Oui, c'était là qu'ils étaient avant de venir ici. Des rumeurs. Mais je n'en sais pas plus. Roméo se tut quelques instants, reprit ses faux airs de bête traquée, et s'évanouit avec la souplesse d'un chat. . Lily voulu dire à Indy qu'il en faisait peut-être un petit peu trop, mais celui-ci semblait perdu dans ses pensées.
Evans assassiné ? Vous croyez que c'est vrai ? Demanda-t-elle.
Mais sans aucun doute ! Comment pouvez vous ne pas en être sûre ? Le colonel Jelinek est capable de tout.
Mais que faisaient-ils au Guatemala ?
Ça, Brody le saura mieux que nous.
Indy finit son verre de whisky d'un trait, reposa son feutre sur sa tête d'un geste sûr, en lissa le bord et entraîna Lily vers la sortie. Ils passèrent la porte pour retrouver la fraîcheur d'une nuit des plus obscures. Aucune clarté tombée des étoiles n'éclairait les rues étroites, et un silence suspect régnait. Lily avançait, occupée à ressasser leur conversation précédente. Indy, l'oreille à l'affût du moindre bruit, repéra soudain des pas trop réguliers derrière eux.

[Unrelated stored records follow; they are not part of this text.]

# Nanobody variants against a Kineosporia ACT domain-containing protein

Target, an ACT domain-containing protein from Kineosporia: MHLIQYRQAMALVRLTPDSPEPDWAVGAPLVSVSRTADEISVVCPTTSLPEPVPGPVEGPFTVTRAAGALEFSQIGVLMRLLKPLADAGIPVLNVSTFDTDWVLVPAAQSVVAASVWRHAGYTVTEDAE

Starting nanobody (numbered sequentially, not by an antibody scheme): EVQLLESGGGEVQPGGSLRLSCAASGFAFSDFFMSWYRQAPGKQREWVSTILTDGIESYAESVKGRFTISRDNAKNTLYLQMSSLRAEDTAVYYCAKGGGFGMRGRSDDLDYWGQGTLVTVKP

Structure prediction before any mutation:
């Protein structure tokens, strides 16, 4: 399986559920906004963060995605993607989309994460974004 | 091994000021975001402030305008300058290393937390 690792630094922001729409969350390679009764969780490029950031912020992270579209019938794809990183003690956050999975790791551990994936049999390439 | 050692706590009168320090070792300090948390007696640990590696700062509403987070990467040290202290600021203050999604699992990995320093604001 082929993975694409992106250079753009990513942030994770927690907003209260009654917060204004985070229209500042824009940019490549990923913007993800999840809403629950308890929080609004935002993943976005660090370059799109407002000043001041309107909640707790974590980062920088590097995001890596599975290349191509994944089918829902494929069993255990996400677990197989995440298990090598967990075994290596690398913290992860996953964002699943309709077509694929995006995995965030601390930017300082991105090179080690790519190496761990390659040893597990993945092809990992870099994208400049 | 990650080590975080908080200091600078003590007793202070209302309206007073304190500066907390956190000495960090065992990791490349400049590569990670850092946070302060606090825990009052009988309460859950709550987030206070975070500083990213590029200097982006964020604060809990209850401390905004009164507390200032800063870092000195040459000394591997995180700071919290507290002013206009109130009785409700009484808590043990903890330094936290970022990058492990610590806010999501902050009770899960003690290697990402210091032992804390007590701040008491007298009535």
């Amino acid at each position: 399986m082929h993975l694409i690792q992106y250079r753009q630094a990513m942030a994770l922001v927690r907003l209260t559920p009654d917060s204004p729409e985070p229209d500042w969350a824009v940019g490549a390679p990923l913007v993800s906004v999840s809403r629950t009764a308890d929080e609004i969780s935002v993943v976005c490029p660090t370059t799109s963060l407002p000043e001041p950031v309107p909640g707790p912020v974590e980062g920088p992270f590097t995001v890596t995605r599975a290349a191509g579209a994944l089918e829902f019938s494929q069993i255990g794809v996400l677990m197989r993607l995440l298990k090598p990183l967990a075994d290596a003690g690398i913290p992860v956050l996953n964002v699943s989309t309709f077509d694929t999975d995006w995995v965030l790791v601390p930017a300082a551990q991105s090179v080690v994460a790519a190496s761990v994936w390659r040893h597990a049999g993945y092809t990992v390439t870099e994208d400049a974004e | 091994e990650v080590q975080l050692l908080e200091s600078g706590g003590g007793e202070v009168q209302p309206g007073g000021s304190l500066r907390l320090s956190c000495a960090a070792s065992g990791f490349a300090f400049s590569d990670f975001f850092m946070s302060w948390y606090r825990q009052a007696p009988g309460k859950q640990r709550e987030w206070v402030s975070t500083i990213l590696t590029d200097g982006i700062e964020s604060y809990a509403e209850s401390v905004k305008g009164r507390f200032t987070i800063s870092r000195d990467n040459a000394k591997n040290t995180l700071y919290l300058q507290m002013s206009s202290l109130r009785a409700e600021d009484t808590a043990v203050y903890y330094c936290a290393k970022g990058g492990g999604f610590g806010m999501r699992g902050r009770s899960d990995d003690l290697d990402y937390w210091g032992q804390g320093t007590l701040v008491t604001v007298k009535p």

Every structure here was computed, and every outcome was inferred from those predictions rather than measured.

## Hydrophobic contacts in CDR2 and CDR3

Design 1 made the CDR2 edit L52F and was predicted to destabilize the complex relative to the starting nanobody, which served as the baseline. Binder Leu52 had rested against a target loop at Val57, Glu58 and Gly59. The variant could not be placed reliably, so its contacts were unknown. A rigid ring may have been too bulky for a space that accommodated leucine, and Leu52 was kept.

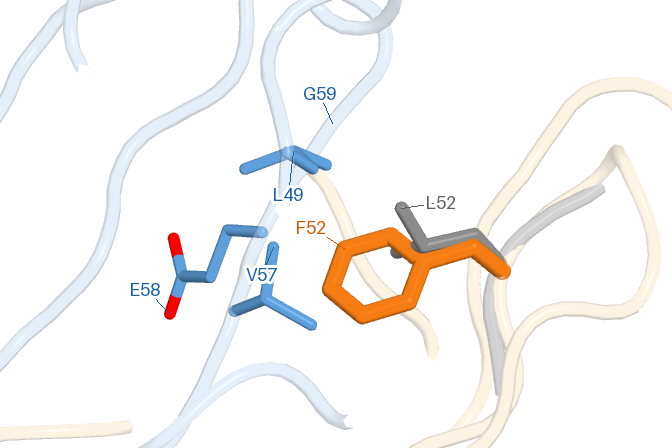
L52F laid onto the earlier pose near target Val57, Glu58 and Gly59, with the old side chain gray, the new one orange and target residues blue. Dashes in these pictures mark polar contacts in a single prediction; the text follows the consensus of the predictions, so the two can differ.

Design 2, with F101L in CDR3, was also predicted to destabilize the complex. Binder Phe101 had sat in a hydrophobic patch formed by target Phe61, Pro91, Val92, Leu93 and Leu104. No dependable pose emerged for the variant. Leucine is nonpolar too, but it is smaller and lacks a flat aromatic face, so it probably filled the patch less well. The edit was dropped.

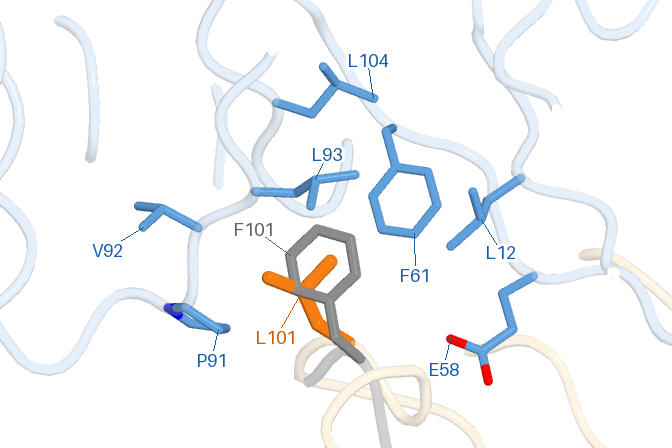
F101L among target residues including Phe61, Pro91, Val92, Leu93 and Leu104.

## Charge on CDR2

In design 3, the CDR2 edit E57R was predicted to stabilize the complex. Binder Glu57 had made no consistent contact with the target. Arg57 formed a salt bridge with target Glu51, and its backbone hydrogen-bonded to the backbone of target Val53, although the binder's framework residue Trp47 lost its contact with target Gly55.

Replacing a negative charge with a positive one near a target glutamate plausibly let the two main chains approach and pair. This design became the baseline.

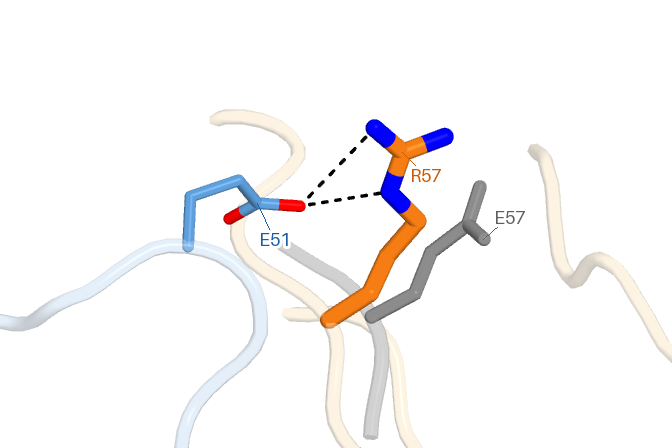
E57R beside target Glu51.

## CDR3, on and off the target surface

Il força Lily à accélérer la cadence, mais soudain le cercle de métal glacé d'un canon de revolver se posa sur sa nuque. Il stoppa net, et avec un réflexe admirable se retourna sur le champ pour saisir la main de son agresseur. Il abaissa le canon vers le sol et lui décocha un rude coup de genou qui le fit se plier en deux sans comprendre ce qui lui arrivait. Indy lui tordit le bras en arrière pour le forcer à parler.
Qui te paye ? Hurla-t-il à l'homme penché sur le sol, le visage tordu de douleur. L'inconnu ne répondit pas aussi vite qu'il l'avait espéré aussi il renforça sa prise. L'homme hurla :
Un colonel ! Il m'a donné mille drachmes pour vous éliminer !
Un S.S. ?
Oui ! Mais lâchez-moi, vous allez me casser le bras !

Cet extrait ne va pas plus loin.